Season 3, Episode 3,   Dec 01, 2019, 11:42 AM

1. Outside - Bowie's dystopian 1995 'concept album', a series of graffiti like spoken word pieces, coruscatingly dark music and an impish Bowie clearly very much enjoying himself, this was a highlight of a patchy 1990s. Nick Pegg and I met this summer to chew over the bones of this particular album.

Released in September 1995, 1. Outside (The diary of Nathan Adler or the art-ritual murder of Baby Grace Blue: A non-linear Gothic Drama Hyper-cycle), was [Wikipedia says] "set in 1999, in which the government, through its arts commission, had created a new bureau to investigate the phenomenon of Art Crime". 

How disappointing that 1999 in fact, just brought us "...hours" instead. 

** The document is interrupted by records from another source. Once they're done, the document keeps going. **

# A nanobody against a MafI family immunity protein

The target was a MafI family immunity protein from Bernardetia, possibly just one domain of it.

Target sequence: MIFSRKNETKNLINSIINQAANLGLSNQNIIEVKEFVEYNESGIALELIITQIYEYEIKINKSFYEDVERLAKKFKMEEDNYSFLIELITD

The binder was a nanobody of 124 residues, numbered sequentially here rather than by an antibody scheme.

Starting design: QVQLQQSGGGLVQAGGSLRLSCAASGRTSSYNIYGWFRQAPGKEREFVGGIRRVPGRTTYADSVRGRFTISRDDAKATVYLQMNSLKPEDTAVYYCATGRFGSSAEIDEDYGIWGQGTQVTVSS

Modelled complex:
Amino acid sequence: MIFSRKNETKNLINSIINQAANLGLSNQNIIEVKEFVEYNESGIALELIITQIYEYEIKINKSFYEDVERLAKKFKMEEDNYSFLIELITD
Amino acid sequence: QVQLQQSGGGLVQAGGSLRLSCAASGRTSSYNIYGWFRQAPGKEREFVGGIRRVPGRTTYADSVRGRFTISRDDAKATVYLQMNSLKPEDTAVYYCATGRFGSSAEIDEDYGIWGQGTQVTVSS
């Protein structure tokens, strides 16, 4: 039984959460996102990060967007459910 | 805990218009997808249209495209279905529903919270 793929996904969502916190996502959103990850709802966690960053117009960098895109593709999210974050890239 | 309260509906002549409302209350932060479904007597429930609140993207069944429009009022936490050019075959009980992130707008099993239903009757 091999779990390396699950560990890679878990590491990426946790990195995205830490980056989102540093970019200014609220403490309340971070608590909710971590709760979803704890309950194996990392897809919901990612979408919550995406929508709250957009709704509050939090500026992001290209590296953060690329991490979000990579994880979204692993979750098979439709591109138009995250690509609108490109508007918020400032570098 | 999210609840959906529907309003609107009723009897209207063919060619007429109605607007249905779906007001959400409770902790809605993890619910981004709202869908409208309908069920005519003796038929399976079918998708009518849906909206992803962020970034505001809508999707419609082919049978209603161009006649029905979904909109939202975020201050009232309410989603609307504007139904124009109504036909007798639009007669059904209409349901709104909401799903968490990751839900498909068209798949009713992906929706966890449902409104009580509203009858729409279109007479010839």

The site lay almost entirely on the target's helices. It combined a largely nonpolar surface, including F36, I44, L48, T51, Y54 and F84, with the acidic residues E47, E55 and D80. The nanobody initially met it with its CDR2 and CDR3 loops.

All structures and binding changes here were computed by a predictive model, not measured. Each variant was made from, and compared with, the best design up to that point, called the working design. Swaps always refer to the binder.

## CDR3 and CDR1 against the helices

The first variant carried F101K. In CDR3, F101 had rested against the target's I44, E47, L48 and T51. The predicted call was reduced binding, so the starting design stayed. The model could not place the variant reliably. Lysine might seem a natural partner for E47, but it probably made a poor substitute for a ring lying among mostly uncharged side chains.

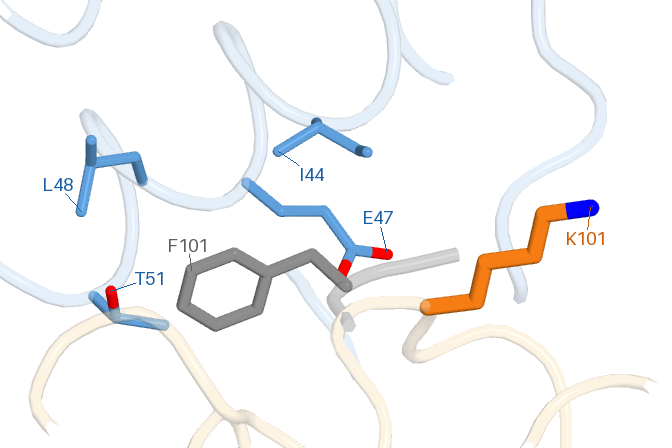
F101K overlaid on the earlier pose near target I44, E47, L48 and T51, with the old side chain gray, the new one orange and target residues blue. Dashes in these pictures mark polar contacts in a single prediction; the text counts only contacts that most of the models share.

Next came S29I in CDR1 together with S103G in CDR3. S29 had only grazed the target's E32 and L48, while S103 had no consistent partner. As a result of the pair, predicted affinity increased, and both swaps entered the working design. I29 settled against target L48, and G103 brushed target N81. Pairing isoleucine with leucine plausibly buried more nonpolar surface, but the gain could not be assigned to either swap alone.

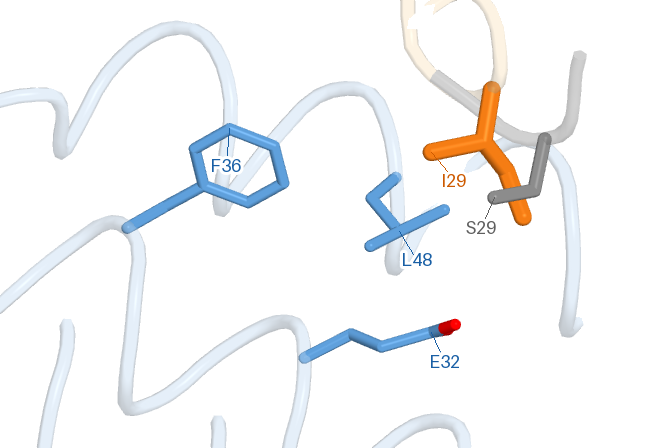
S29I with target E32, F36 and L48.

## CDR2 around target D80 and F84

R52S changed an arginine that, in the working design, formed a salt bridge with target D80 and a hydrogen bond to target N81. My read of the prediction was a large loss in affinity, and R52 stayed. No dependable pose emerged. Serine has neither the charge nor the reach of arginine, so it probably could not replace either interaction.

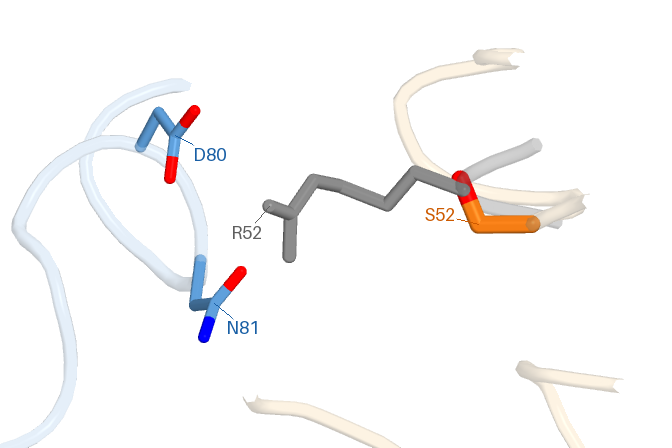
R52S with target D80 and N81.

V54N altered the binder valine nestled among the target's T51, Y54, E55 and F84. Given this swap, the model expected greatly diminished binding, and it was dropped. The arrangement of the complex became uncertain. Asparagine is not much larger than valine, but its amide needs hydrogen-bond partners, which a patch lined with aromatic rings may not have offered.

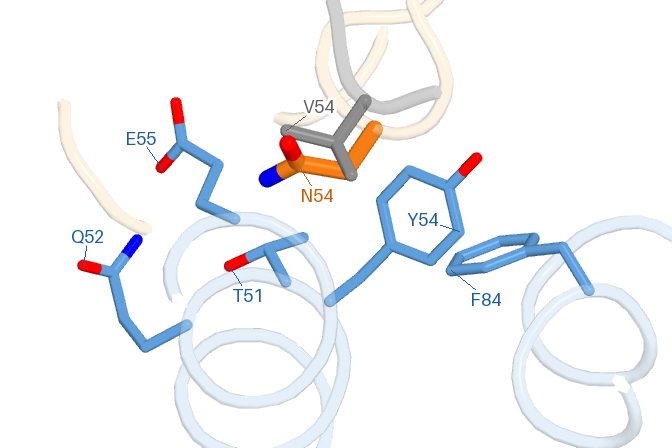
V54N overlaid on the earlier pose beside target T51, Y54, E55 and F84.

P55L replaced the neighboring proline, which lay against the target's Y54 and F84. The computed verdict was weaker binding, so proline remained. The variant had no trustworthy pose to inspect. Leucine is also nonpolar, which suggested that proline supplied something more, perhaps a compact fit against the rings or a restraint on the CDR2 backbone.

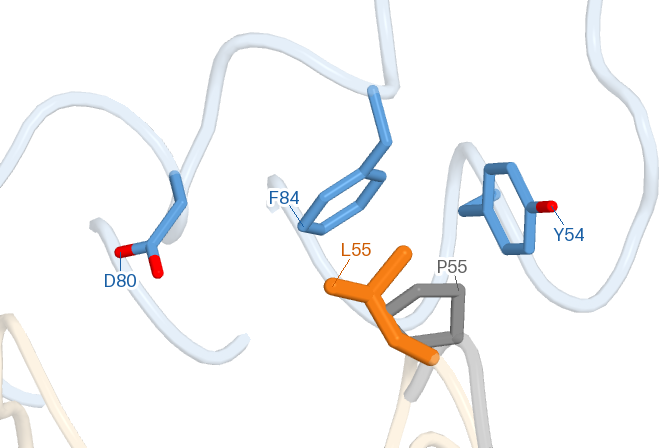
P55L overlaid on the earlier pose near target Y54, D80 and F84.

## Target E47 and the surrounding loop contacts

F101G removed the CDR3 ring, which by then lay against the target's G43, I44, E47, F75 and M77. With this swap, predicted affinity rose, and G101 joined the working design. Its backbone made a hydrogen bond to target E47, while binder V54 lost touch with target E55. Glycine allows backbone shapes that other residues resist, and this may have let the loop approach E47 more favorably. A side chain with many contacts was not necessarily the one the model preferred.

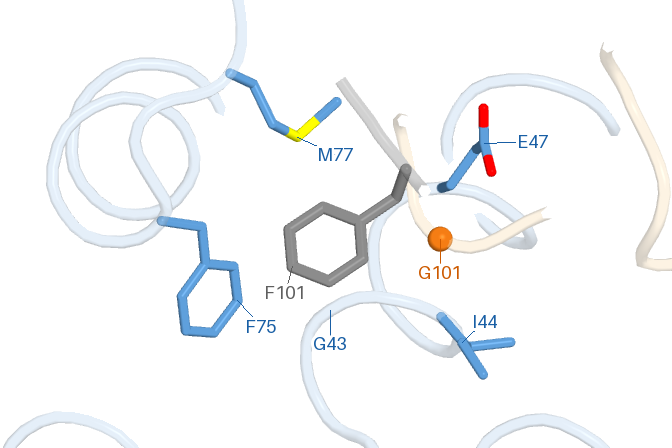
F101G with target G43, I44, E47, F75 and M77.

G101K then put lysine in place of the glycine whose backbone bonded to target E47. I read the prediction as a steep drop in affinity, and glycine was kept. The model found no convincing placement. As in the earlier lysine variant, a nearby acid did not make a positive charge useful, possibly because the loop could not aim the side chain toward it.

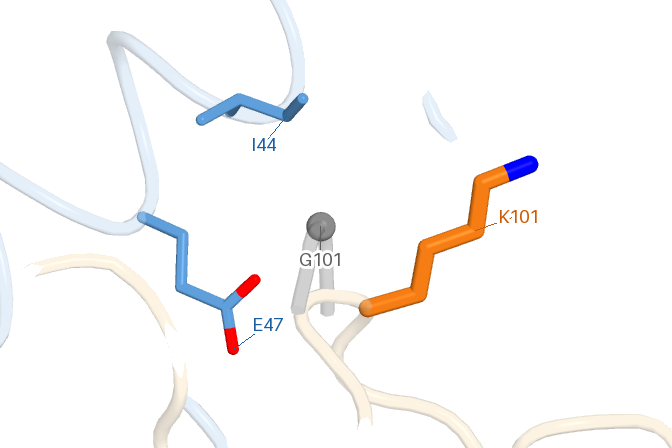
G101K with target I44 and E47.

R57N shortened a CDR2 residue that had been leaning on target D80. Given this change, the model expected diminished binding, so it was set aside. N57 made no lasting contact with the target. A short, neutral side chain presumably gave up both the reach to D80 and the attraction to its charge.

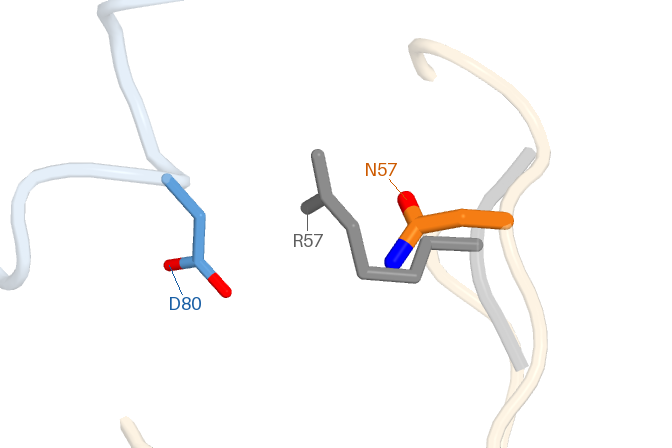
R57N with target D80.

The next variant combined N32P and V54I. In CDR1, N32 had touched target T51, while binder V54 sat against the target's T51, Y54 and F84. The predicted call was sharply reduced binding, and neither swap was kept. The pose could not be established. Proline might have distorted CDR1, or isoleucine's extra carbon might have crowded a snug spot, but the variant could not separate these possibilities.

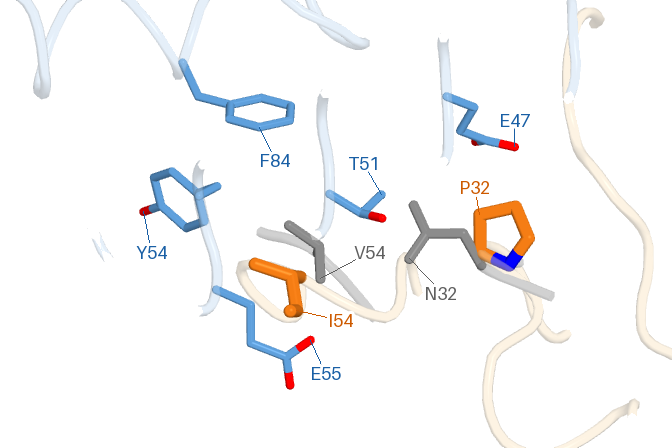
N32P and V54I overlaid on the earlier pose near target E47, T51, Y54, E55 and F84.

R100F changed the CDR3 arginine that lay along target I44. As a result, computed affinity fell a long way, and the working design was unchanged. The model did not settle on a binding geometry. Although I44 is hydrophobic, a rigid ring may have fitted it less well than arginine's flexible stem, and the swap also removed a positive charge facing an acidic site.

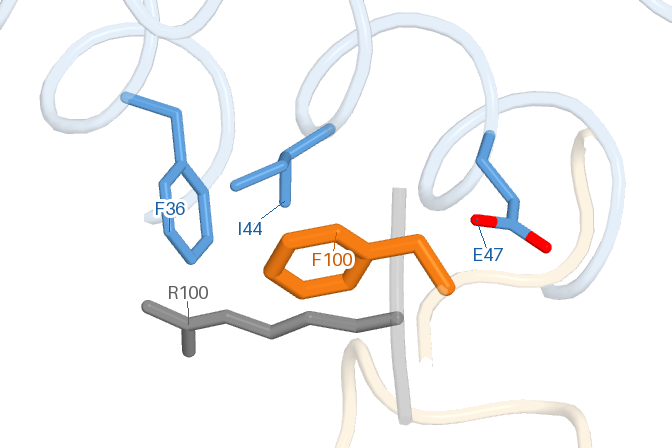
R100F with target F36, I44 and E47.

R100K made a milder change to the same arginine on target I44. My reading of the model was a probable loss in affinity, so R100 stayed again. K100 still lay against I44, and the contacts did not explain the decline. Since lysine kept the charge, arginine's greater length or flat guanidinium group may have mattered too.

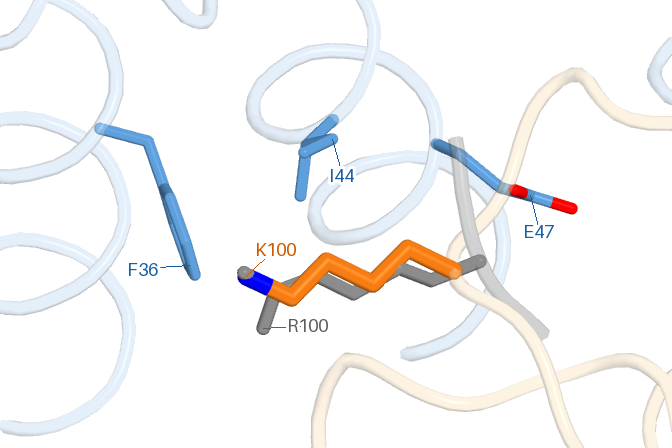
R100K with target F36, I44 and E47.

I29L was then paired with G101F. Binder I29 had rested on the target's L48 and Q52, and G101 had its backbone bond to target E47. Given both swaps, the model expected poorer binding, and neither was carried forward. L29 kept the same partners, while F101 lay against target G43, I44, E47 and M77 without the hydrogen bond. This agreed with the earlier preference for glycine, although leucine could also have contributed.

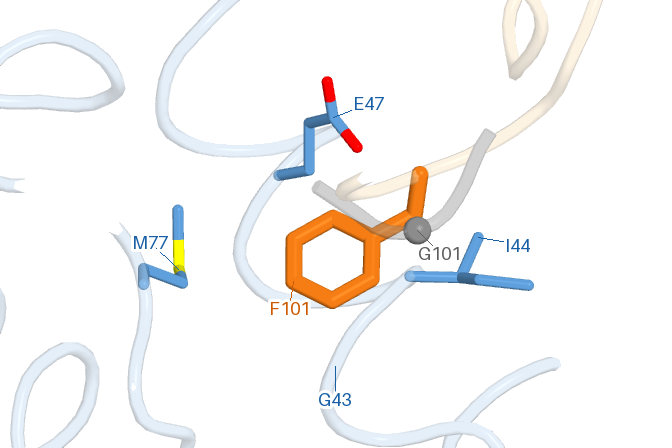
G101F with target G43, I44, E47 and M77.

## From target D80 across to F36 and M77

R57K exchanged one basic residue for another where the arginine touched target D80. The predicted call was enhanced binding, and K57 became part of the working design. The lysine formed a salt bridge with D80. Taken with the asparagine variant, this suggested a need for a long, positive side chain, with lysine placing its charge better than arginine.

Anyway, 1. Outside was intended as the first in a series of releases intended to articulate a sense of dystopian tension in the air as we hurtled towards 2000. It was a return to the sort of scabrous sounds and scary monsters of 1980, much to the joy of the Bowie hardcore but given it was issued during the blearily sunny era of Britpop, the album befuddled many, not least the fiercely savage music press of the time (remember them?) who savaged the strange suite of songs, set amidst experimental collages of spoken word fragments and featuring some of Bowie's most abrasive music in ages. 

Having reunited with Mr B. Eno, Mr R Gabrels and Mr E Kizilcay, Bowie allowed his imagination to run riot, indulging his newly reignited love of contemporary art, sci fi and electronica in a startlingly original statement that stands up to repeated investigation to this day.